Brief:
Output exactly the lines below from the one containing "Interviewer: Would M55S, K57M" to the last line, both included. Omit pictures.

Extracted records:
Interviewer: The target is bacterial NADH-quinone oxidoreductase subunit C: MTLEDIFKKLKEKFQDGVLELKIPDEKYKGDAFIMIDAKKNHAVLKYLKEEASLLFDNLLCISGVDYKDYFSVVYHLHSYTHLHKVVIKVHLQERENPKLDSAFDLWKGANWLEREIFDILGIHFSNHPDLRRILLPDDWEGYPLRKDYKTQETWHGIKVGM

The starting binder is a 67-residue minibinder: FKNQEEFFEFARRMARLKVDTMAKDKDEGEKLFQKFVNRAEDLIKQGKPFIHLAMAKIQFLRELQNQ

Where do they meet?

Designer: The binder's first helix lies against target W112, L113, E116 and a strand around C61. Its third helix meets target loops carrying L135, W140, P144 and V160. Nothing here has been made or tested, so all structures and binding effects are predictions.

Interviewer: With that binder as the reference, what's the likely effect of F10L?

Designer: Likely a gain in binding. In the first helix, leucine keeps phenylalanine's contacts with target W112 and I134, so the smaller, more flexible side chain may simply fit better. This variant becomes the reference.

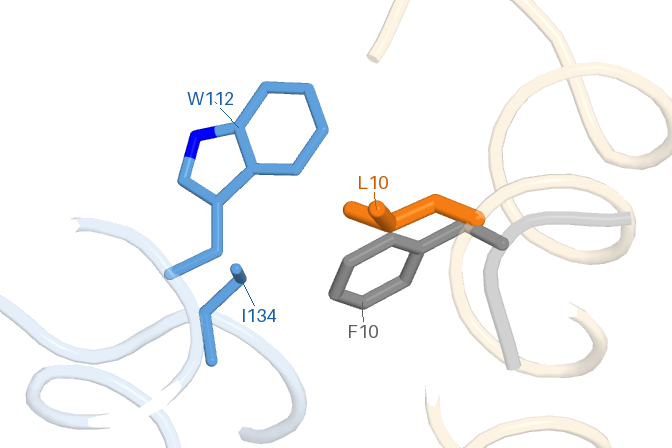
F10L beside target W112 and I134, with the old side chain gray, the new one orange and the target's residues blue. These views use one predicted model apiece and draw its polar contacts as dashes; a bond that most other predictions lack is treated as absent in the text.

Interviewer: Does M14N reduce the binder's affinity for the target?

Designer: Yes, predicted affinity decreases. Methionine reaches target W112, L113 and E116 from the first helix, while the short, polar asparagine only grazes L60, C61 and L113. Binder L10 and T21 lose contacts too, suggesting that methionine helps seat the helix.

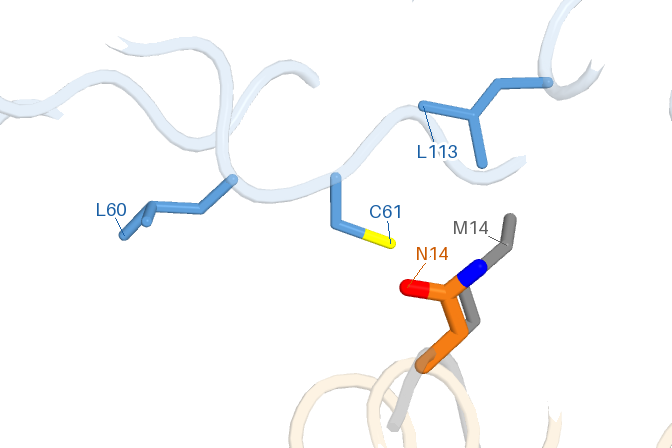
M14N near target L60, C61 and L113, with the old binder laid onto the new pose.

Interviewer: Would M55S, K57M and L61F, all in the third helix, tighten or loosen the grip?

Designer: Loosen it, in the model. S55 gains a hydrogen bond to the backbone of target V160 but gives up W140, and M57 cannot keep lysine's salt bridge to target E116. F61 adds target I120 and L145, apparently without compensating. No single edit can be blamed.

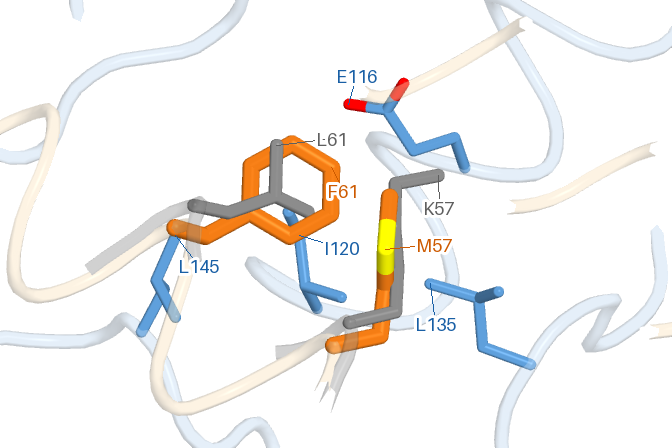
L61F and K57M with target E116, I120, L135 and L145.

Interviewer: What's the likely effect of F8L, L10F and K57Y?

Final answer:
Interviewer: Would M55S, K57M and L61F, all in the third helix, tighten or loosen the grip?

Designer: Loosen it, in the model. S55 gains a hydrogen bond to the backbone of target V160 but gives up W140, and M57 cannot keep lysine's salt bridge to target E116. F61 adds target I120 and L145, apparently without compensating. No single edit can be blamed.

L61F and K57M with target E116, I120, L135 and L145.

Interviewer: What's the likely effect of F8L, L10F and K57Y?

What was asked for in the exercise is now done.